OncoNet maintains internal test set performance by scoring an average AUROC of 0.84 on the external test set. 18 out of 20 exams present in the external test set are tumor resolution, so we propose a method to evaluate generalization of deep learning models for longitudinal analysis by flipping the ordering of scans in the pair. We flip the progression and resolution pairs of exams resulting in a dataset of 18 progression, 1 resolution and 1 stable. We find that OncoNet scores an AUROC of 0.86 on the flipped external test set. We extend this evaluation to our internal test set by flipping the progression and resolution exams. We find that OncoNet scores average AUROC of 0.81 on the perturbed internal test set.
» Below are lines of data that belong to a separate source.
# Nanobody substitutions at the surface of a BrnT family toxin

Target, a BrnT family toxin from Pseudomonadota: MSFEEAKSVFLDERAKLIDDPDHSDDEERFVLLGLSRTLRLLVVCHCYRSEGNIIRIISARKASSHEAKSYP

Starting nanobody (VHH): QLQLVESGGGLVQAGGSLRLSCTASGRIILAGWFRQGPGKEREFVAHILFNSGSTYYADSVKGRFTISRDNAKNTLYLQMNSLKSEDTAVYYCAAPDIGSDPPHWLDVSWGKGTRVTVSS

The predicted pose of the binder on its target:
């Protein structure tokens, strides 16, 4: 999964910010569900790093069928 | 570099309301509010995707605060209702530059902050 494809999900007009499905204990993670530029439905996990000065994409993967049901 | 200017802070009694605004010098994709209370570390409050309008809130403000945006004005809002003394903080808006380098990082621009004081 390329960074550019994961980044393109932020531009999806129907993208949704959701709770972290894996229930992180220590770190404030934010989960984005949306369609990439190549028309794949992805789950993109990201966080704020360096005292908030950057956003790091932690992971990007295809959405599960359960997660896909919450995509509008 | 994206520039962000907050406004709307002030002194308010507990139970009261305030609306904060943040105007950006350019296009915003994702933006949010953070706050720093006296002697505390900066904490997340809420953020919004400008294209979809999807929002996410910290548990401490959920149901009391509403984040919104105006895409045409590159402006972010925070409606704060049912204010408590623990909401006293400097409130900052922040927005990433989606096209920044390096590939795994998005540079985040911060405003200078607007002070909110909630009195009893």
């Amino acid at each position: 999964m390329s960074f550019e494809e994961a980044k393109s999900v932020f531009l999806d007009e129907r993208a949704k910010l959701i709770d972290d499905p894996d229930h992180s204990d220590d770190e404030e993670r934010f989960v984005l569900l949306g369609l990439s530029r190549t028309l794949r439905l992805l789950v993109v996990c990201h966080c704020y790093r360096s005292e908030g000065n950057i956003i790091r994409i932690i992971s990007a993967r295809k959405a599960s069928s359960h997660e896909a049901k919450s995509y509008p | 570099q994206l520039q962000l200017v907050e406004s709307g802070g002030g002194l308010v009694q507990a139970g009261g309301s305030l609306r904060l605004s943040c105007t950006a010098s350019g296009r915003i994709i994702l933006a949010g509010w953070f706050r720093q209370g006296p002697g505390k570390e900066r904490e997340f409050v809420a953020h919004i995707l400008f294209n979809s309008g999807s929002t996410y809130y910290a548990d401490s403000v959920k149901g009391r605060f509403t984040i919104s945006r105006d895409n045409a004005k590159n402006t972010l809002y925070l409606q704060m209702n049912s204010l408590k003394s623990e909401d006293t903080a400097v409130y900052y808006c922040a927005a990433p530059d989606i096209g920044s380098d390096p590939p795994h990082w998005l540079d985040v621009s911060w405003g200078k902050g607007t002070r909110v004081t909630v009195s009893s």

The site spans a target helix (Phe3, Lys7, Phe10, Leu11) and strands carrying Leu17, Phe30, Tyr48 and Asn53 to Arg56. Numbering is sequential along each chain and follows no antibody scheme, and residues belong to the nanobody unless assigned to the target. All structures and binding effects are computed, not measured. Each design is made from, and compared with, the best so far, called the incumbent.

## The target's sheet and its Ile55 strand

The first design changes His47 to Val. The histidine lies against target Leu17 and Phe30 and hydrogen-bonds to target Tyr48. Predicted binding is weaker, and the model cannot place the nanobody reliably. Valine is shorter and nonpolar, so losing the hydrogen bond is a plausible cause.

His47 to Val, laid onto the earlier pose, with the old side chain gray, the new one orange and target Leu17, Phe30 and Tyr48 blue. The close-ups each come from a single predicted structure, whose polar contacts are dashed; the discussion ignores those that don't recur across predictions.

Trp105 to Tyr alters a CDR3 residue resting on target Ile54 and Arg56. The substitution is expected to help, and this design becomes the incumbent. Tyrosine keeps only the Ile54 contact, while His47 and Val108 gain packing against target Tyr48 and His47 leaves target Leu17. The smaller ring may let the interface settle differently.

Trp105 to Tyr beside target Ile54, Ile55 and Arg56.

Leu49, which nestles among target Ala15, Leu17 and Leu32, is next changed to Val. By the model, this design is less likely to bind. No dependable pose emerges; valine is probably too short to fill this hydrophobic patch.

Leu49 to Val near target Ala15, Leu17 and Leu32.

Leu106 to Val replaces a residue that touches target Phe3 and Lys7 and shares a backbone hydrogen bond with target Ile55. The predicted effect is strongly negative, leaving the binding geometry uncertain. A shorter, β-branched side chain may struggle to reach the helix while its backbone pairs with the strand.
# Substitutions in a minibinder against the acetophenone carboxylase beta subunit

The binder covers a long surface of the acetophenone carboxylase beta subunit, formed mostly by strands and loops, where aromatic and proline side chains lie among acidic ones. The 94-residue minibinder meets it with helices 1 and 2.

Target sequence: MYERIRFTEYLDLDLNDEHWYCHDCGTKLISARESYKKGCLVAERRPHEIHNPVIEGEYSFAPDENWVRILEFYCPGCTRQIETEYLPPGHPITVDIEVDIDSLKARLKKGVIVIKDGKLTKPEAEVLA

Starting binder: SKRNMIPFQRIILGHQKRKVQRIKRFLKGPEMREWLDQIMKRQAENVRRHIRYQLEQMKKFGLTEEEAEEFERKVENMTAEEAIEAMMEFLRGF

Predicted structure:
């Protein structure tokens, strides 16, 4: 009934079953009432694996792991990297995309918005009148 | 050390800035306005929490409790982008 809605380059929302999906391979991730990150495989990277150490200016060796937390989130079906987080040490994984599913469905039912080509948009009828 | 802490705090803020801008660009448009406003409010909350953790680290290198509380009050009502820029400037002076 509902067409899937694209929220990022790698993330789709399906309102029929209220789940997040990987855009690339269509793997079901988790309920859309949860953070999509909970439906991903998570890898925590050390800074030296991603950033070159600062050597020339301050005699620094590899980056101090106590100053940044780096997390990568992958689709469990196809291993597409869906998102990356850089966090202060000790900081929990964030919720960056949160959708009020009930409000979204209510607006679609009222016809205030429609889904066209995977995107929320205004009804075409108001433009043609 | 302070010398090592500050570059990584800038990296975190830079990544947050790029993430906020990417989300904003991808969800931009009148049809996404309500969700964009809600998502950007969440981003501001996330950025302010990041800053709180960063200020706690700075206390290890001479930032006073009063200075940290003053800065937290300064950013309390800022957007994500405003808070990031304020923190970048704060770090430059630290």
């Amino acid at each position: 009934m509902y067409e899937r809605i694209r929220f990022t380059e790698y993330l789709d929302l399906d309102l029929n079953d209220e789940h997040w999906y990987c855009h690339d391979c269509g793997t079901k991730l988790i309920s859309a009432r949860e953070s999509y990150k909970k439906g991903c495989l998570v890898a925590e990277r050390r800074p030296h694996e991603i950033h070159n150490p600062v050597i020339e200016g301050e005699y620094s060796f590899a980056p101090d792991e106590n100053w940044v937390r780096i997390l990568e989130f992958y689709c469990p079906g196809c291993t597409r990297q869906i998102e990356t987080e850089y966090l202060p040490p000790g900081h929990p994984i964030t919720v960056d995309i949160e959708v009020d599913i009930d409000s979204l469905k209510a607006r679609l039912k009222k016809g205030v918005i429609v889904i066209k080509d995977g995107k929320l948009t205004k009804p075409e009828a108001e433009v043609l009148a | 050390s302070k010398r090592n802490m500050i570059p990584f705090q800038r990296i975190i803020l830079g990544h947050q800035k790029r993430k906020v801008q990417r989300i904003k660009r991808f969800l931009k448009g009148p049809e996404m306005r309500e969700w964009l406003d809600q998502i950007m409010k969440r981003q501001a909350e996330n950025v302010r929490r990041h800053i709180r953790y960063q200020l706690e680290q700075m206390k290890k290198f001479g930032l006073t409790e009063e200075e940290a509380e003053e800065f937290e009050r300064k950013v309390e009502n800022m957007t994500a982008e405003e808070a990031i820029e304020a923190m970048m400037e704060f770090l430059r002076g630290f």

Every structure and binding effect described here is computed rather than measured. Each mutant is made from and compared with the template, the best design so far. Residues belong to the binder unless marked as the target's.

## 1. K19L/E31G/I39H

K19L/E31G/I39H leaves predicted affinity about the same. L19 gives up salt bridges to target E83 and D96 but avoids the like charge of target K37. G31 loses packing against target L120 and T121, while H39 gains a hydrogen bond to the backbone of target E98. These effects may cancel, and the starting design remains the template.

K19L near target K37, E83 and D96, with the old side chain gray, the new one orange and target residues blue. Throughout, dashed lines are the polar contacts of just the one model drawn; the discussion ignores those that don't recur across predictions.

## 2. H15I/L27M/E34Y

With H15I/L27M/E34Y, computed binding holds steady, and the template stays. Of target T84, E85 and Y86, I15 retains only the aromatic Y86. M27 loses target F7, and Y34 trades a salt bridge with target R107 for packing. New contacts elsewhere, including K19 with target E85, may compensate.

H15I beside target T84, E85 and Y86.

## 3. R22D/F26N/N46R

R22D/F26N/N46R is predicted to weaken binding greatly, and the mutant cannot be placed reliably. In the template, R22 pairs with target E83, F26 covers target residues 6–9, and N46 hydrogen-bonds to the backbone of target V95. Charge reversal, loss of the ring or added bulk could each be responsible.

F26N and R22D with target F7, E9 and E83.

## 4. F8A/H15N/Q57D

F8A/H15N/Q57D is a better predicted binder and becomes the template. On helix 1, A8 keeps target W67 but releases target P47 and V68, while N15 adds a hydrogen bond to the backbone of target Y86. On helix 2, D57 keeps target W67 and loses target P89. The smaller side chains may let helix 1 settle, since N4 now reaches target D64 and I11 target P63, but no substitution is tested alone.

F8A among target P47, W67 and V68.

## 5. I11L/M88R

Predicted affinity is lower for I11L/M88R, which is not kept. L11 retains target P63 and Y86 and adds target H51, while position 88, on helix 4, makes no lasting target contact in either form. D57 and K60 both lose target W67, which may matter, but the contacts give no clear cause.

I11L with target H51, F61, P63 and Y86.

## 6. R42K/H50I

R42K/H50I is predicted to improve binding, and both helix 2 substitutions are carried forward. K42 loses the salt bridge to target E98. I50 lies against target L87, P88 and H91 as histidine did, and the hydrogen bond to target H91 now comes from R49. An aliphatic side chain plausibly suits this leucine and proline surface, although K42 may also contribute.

The single pass ablation performs worse on the external set compared to internal by 0.11 AUROC, however maintains performance on the flipped perturbation for both internal and external test sets.See Table 2 for complete metrics.


Model
Data Set Flipped AUROC F1 Precision Recall
OncoNet Internal No 0.85 0.70 0.73 0.70
OncoNet External No 0.84 0.81 0.91 0.75
OncoNet External Yes 0.86 0.92 0.70 0.78
OncoNet Internal Yes 0.81 0.61 0.63 0.64
Single Pass Internal No 0.67 0.54 0.57 0.55
Single Pass External No 0.56 0.59 0.89 0.45
Single Pass External Yes 0.86 0.80 0.86 0.75
Single Pass Internal Yes 0.67 0.54 0.59 0.54

Table 2: Class averaged performance metrics to compare performance across internal and external test sets along with the flipped perturbation

3.3 OncoNet predictions correlate with the Deauville clinical scoring system

A board certified radiologist compared each paired FDG-PET/CT scan in the test set and scored the scans based on the Deauville five point scale. The scoring system is routinely used in clinical practice to quantify treatment response in FDG PET/CT.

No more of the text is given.